Question

Let $f\left(x\right)=\frac{{\cos }^{-1}(1-\{x{\}}^2\left){\sin }^{-1}\right(1-\left\{x\right\})}{\left\{x\right\}-\{x{\}}^3},x\ne 0$, where $\left\{x\right\}$ denotes fractional part of $x$. Then
(correct answer + 1, wrong answer - 0.25)

• A. If $f\left(0\right)=\frac{\pi }{4},$ then $f\left(x\right)$ is continuous at $x=0$
• B. If $f\left(0\right)=\frac{\pi }{\sqrt{2}},$ then $f\left(x\right)$ is continuous at $x=0$
• C. If $f\left(0\right)=\frac{\pi }{2\sqrt{2}},$ then $f\left(x\right)$ is continuous at $x=0$
• D. $f\left(x\right)$ is a discontinuous function.

Answer 1

The correct option is D $f\left(x\right)$ is a discontinuous function.

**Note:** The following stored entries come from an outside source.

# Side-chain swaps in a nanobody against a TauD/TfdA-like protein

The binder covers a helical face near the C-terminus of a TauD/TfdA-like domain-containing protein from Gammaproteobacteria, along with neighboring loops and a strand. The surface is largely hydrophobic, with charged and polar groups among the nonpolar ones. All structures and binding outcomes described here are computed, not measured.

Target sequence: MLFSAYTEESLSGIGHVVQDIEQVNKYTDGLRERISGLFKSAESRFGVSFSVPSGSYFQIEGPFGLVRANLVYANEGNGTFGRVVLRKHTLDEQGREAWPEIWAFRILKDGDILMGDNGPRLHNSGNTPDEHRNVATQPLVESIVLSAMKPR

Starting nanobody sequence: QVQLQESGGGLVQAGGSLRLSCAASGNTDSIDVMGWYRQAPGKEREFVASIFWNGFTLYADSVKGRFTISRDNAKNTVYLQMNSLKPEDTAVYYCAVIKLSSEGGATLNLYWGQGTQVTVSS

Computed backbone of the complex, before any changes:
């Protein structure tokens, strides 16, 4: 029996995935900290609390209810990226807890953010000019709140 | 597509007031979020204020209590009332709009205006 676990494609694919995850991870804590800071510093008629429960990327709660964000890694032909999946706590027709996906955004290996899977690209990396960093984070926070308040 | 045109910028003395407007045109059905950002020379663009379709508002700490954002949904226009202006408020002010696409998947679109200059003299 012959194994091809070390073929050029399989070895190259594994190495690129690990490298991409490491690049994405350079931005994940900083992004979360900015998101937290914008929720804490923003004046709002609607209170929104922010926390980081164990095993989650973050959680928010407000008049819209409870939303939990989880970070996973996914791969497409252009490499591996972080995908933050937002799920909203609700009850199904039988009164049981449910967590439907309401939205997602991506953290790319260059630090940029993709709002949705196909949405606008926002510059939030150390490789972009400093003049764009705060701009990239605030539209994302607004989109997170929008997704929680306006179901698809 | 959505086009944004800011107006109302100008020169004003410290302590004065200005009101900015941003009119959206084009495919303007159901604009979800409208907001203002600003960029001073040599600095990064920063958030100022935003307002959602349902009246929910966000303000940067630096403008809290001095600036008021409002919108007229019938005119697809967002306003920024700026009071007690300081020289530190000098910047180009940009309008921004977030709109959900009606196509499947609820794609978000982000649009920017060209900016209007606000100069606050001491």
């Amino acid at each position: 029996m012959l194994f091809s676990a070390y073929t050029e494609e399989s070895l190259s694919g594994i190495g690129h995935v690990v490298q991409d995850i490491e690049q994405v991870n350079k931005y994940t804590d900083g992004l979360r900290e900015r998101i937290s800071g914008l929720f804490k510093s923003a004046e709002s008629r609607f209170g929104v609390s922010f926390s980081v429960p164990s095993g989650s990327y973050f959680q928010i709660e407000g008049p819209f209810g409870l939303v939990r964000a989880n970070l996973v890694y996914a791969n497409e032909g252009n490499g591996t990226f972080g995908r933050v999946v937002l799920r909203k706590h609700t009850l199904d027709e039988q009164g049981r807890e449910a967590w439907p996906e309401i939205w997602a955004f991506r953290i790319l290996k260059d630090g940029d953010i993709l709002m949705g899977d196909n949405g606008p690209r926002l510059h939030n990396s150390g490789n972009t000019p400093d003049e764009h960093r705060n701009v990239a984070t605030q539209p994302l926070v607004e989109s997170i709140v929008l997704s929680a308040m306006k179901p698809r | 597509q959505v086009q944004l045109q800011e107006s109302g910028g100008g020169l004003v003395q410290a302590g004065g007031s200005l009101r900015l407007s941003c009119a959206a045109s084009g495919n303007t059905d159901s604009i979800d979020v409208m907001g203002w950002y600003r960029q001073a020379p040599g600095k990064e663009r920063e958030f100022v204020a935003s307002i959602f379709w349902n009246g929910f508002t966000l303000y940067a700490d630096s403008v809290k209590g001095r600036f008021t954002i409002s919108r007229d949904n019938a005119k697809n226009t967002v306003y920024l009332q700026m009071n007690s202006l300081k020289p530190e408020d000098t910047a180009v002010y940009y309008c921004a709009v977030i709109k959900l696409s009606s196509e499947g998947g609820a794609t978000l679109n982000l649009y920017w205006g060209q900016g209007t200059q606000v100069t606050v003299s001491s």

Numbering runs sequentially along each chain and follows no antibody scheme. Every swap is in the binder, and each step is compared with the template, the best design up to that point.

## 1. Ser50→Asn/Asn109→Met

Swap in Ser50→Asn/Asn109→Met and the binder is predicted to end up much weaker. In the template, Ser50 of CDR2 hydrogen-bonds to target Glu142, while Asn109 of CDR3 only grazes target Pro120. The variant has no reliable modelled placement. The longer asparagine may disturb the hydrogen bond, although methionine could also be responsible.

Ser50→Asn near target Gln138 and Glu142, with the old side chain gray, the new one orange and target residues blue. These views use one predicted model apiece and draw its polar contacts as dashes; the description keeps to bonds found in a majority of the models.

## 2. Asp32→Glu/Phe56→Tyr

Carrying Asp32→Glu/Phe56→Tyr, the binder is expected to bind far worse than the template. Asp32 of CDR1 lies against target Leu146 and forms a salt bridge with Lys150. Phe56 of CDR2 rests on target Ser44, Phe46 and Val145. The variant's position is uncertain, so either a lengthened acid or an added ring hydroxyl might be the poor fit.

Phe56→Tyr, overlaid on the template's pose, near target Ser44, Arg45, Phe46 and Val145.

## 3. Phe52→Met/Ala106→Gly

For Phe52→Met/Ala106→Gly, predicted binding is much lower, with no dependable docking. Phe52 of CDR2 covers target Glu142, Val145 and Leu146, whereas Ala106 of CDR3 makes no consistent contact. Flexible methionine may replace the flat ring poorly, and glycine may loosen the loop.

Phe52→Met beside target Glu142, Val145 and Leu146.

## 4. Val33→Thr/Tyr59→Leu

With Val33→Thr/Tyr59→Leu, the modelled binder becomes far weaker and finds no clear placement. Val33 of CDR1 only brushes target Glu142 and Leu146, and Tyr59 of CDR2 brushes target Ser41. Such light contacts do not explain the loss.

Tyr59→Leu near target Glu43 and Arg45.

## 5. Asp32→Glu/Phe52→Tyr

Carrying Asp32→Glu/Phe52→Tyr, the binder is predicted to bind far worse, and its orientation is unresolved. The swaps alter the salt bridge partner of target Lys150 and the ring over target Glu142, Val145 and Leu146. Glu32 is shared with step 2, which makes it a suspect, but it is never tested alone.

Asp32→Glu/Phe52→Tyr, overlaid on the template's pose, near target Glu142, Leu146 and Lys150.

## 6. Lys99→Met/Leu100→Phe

Given : $f\left(x\right)=\frac{{\cos }^{-1}(1-\{x{\}}^2\left){\sin }^{-1}\right(1-\left\{x\right\})}{\left\{x\right\}-\{x{\}}^3},x\ne 0$
Finding $R.H.L.$
$=\underset{x\to 0^{+}}{lim}\frac{{\cos }^{-1}(1-x^2){\sin }^{-1}(1-x)}{x-x^3}=\underset{x\to 0^{+}}{lim}\frac{{\cos }^{-1}(1-x^2)}{x}\times \frac{{\sin }^{-1}(1-x)}{(1-x^2)}=\underset{x\to 0^{+}}{lim}\frac{{\cos }^{-1}(1-x^2)}{x}\times \frac{\pi }{2}$
Using L'Hospital's Rule,
$=\frac{\pi }{2}\times \underset{x\to 0^{+}}{lim}\frac{-\frac{-2x}{\sqrt{1-(1-x^2{)}^2}}}{1}=\frac{\pi }{2}\times \underset{x\to 0^{+}}{lim}\frac{2}{\sqrt{-x^2+2}}=\frac{\pi }{\sqrt{2}}$

Finding $L.H.L.$
$=\underset{x\to 0^{-}}{lim}\frac{{\cos }^{-1}(1-(1+x{)}^2\left){\sin }^{-1}\right(1-(1+x))}{(1+x)-(1+x{)}^3}=\underset{x\to 0^{-}}{lim}\frac{{\cos }^{-1}(-2x-x^2){\sin }^{-1}(-x)}{(1+x)[1-(1+x{)}^2]}=\underset{x\to 0^{-}}{lim}\frac{{\cos }^{-1}(-2x-x^2){\sin }^{-1}(-x)}{(1+x)(2+x)(-x)}=\underset{x\to 0^{-}}{lim}\frac{{\sin }^{-1}(-x)}{-x}\times \frac{\pi }{4}=\frac{\pi }{4}$

As $\text{L.H.L}\ne \text{R.H.L}$, therefore no value of $f\left(0\right)$ can make $f\left(x\right)$ continuous at $x=0$.